Kritiker und Academy sind sich einig: Dies ist ein grosser Film. Ich meine: Dies ist ein Film, der mit seiner Geschichte, mit jeder Einstellung, mit Musik und Schnitt zu verstehen gibt, dass er ein grosser Film ist. Tatsächlich ist There Will Be Blood ein Monument, ein brachialer Brocken, mit Figuren von archaischer Grösse, Szenen von schneidender Brillanz und roher Gewalt. Erzählt wird die Geschichte des Ölbarons Daniel Plainview, der sich mit Bauernschläue und ohne jegliche Rücksicht vom einsam in der Wüste grabenden Silberschürfer zum Magnaten emporarbeitet. Dabei gibt er das Kind eines Kollegen, der im Schacht ums Leben kommt, kurzerhand als sein eigenes aus, um Sympathie zu schinden; er beherrscht alle Nuancen von Umgänglichkeit und Brutalität; er setzt alle Leute skrupellos ein und nutzt sie aus, um seinen eigenen Gewinn zu vergrössern.

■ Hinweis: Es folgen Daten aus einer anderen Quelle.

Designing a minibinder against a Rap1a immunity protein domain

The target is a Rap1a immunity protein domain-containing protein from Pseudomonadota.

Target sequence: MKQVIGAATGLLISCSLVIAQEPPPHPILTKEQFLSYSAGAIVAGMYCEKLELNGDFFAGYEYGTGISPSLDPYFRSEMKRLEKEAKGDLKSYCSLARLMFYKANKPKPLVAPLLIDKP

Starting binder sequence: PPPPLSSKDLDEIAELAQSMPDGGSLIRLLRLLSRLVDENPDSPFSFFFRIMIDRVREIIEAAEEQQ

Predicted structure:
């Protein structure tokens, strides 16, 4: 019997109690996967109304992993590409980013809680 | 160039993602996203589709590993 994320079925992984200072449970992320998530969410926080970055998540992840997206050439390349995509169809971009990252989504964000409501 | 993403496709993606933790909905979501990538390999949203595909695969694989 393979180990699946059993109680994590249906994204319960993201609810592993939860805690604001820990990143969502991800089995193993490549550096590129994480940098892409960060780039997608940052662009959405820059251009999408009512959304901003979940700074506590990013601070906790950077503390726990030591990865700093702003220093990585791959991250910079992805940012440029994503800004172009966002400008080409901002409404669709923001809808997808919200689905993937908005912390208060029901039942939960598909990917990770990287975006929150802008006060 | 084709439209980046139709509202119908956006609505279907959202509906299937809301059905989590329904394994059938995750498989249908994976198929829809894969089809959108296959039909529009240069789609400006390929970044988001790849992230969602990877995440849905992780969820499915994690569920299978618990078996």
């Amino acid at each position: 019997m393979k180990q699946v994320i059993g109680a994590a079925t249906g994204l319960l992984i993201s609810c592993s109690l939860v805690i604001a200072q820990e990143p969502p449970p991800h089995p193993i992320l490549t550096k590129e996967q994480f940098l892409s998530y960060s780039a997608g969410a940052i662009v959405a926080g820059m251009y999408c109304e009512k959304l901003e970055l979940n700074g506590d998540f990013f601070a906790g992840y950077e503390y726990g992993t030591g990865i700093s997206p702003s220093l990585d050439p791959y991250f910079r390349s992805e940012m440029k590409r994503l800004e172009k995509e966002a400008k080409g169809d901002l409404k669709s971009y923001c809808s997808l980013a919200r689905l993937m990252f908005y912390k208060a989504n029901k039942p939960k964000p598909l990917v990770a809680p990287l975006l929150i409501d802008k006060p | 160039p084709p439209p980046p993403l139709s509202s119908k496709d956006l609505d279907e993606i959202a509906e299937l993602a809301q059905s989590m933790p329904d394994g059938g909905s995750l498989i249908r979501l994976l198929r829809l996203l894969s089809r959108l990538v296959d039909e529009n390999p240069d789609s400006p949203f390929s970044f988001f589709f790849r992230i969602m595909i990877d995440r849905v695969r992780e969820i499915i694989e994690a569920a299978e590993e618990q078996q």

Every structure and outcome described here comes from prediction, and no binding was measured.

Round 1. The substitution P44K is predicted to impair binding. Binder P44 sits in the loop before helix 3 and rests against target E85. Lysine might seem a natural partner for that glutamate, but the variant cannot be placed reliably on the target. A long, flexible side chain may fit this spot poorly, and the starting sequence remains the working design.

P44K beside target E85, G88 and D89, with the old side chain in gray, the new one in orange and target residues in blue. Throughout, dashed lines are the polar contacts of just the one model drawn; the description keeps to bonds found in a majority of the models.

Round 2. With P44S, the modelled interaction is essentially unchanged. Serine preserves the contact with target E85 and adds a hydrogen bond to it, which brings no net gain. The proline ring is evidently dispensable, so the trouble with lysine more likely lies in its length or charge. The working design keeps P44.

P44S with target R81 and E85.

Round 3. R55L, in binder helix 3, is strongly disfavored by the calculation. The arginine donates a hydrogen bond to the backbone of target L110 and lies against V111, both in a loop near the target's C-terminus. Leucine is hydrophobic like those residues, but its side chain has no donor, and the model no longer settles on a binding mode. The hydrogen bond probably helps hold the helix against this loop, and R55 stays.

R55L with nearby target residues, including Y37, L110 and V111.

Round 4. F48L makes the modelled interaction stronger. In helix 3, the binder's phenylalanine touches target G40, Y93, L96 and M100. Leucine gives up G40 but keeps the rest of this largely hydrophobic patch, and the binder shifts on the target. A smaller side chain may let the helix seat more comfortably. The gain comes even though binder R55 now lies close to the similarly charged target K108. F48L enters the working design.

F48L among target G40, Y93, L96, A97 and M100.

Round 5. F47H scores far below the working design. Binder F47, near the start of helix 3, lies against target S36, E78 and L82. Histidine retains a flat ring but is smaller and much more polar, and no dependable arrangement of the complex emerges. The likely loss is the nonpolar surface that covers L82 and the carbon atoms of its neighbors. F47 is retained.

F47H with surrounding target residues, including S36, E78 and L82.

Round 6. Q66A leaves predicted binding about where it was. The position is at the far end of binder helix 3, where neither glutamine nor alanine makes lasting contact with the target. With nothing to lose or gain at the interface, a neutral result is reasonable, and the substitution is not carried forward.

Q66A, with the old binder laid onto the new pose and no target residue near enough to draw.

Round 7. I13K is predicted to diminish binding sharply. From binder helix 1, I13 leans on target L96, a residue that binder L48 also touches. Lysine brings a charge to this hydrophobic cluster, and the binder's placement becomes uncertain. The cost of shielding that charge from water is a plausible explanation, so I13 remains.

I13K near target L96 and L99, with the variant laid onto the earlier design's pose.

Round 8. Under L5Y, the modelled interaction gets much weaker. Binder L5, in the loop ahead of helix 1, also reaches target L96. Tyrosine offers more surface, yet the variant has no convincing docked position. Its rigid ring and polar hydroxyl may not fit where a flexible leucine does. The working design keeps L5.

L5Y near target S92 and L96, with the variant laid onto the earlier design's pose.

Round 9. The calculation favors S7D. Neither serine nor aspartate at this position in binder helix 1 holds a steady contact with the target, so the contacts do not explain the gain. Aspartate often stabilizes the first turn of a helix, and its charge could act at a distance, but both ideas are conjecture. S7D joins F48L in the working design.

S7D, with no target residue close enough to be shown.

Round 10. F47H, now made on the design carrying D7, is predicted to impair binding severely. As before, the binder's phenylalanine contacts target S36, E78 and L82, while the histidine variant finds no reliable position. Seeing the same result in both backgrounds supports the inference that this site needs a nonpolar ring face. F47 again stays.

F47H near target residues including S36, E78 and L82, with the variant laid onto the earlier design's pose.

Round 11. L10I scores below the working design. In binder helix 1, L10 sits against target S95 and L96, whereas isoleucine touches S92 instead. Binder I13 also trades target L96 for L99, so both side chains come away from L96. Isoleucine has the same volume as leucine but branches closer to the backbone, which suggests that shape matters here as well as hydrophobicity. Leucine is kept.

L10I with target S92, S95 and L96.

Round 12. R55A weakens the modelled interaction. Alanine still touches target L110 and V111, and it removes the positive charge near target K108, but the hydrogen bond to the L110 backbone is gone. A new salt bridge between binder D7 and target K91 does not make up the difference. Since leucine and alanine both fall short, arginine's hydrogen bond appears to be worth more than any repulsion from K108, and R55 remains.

Und trotzdem hat mich der Film nicht überzeugt. Das liegt hauptsächlich an zwei Gründen. Der erste ist Plainviews hauptsächlicher Antagonist bei der Ausbeutung der Erdölvorkommen in Little Boston, Kalifornien, der bigotte Eli Sunday, selbsternannter Pastor der Church of the Third Revelation: Ein Schatten von Mensch, zerdrückt, mit fisteliger Stimme, bei seinen Predigten aber aufs groteskeste überschäumend, wirkt er wie eine blutleere, billige Parodie auf einen Pfingstler - eine schwache Figur und keinesfalls ein ebenbürtiges Gegenüber des mit jeder Faser vibrierenden Plainviews, der von Daniel Day-Lewis nicht einfach gespielt, sondern im Wortsinne verkörpert wird. Und dann der Schluss: Nach einem (zugegebenermassen wunderschön inszenierten) Zeitsprung um 20 Jahre hört der Film in zwei kruden Szenen abrupt auf. Dabei kommen die Beziehungen Plainviews zu seinem Sohn und zu Eli Sunday zu einem Ende, das allerdings der kraftvoll und komplex aufgebauten und entwickelten Vorgeschichte überhaupt nicht gerecht wird.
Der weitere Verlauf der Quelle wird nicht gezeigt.